Однако после Томми Салями я перестала быть такой доверчивой. И когда ко мне подкатил бедолага Роджер Пол с пакетиком воздушной кукурузы, я его сразу отшила:

— Чтоб ты подавился своей кукурузой!

* * *

И когда Джейк подарил мне бутылочные крышки, мне стало немного грустно. Тем вечером я перебрала их — около сотни штук. Там попадались очень редкие крышки, таких давно уже не делают; а некоторых напитков я и вовсе не знала. Но все они были чистыми и выпуклыми — видимо, Джейк умел распрямлять середину. Я пересыпала их в коробку.
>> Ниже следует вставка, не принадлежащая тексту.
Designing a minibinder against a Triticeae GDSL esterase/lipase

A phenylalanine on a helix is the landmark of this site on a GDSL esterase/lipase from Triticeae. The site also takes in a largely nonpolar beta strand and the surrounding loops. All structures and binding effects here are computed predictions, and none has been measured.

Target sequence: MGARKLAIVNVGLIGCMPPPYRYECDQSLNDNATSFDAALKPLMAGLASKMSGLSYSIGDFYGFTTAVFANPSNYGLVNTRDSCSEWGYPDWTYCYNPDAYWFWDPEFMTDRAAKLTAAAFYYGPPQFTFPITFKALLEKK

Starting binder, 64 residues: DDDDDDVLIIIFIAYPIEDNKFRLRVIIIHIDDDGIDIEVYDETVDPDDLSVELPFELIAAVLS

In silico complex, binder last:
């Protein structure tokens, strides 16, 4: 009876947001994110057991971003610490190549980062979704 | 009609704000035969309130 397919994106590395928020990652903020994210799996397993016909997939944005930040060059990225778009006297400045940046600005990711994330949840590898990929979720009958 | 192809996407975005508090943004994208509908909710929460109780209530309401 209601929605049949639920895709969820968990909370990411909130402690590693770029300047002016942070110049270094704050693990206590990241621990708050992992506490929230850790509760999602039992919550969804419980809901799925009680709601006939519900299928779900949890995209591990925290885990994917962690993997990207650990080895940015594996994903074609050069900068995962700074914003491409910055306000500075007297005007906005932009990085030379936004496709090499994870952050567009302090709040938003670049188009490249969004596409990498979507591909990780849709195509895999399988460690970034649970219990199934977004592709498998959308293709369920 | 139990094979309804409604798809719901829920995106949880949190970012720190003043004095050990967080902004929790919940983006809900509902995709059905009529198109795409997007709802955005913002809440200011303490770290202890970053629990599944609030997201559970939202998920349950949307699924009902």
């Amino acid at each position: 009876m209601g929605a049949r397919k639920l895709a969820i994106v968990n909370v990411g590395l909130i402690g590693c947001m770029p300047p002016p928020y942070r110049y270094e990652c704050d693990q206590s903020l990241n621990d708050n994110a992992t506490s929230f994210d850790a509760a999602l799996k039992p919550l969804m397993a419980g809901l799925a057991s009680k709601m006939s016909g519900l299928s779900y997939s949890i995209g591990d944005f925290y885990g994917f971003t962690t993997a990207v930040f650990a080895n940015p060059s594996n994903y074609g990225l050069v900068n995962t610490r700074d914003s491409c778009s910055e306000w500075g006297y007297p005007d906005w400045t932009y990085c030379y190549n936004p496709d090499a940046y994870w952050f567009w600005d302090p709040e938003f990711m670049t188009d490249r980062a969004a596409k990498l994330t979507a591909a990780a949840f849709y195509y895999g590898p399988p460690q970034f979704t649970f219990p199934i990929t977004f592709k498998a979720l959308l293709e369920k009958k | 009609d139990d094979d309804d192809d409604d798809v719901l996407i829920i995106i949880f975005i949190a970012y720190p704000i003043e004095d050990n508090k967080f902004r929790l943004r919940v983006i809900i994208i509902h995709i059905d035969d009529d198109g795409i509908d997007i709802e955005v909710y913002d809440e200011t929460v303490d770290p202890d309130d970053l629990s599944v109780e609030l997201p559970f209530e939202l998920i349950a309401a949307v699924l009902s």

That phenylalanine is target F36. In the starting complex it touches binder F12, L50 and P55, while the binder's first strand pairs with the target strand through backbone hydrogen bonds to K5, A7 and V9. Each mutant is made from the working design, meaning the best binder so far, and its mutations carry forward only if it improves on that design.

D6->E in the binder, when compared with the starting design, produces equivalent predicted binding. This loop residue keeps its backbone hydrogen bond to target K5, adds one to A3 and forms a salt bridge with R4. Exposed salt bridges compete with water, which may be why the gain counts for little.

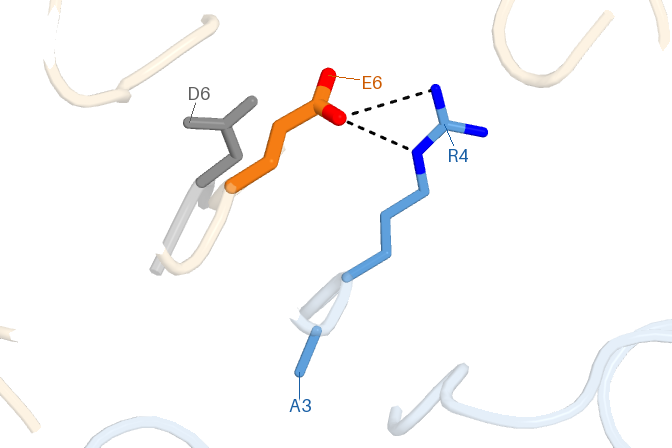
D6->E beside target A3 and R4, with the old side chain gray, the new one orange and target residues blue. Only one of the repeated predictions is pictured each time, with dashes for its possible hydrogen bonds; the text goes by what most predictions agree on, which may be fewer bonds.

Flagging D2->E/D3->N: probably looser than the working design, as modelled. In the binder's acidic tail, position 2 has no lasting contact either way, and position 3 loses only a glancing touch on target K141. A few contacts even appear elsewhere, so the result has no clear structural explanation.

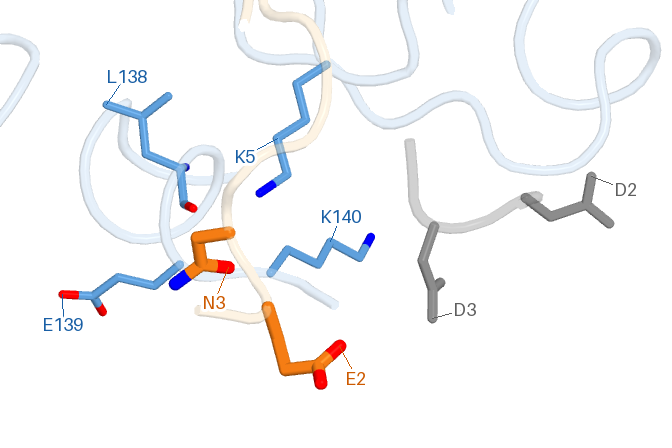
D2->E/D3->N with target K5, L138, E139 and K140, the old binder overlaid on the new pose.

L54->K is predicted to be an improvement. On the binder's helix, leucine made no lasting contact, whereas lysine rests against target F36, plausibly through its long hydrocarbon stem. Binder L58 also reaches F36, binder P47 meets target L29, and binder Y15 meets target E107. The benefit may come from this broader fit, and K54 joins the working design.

Я много чего собирала: счастливые камешки (маленькие, белые, гладкие), семена цинний, брелоки, пуговицы, цветные карандаши, старые ключи, шнурки (их я связывала между собой в один длинный шнур), бутылки, закладки, открытки — и бутылочные крышки.

Мэй говорила, коллекция мусора — верный признак тупоумия. Но я-то себя тупоголовой не считала. Я вроде как защищала, оберегала ненужные вещи, чтобы они не оказались на помойке. Я спасала их от печальной участи.

Каждая коллекция хранилась в отдельной коробке, которыми был забит весь наш с Бонни шкаф. Мэй называла его свинарником, такой в нем царил беспорядок. Зато в шкафу Гретхен и Мэй вещи были уложены такими аккуратными стопками, будто к ним никто никогда не притрагивался.

Я спрятала бутылочные крышки в шкаф и забралась под одеяло. Когда Бонни уснула, а я затихла, делая вид, что сплю, Гретхен и Мэй, как всегда, зашептались.

— Как считаешь, Джейк симпатичный? — спросила Мэй.

— Прическа у него классная, — ответила Гретхен.

— А какая фигура!

— Угу.

Они замолчали. Я уже думала, они спят, как вдруг Мэй произнесла:

— Бесит меня, что Цинни собирает всякий мусор.

— А тебе-то что?

— Ну, не знаю... она ведет себя как маленькая, тебе не кажется?

— Я тоже собираю коллекцию, все голубого цвета, — напомнила Гретхен.

— Так это другое дело. Ты не как маленькая. Вот бутылочные крышки — это точно по-детски!

И они вновь захихикали.

«Идите к черту!» — обозлилась я. Теперь я точно их не выкину. Но потом, лежа в тишине, в темноте, я задумалась: вдруг сестры правы и я веду себя как маленькая? Я думала и думала над этим. Ну как тут уснуть...

9. Назад в ящик

Я точно знала: это я убила тетю Джесси. Накануне я расчищала тропу и все думала о тете. Приближалась очередная годовщина смерти Розы. Тетя Джесси в эти дни словно выцветала, становилась вялой и неслышной, будто постоянно сдерживала себя, пыталась притормозить, чтобы не разлететься на кусочки при переходе через страшную дату.

В холмах бушевал холодный ветер, сгонял тучи и сыпал градом. Я забилась под сосну, нависшую над тропой. Крупные градины падали с неба, ударялись о землю, отскакивали и разлетались во все стороны. Под ногами расстилался толстый слой сухих сосновых иголок, и я бездумно ковыряла в нем совком.

И вдруг совок наткнулся на что-то твердое. Я смахнула сосновые иглы и обнаружила новую плиту, такую же в точности, как на тропе. Но до тропы было метров пять; как плита сюда попала? Я поковырялась вокруг, но новых плит не нашла.

Я перевернула тяжелую плиту. С нижней стороны налипли комки земли, между них полз небольшой червяк. Я начала рыть вглубь и тут же что-то задела. Под плитой был спрятан кожаный кисет, перетянутый шнурком. Внутри лежала золотая монета.

Вот это находка! Известный археолог Цинния Тейлор в одиночку совершила открытие века. При ближайшем рассмотрении монета оказалась чем-то вроде медальона, с женской головкой на одной стороне, мужской на другой и буквами: «ДВТБ».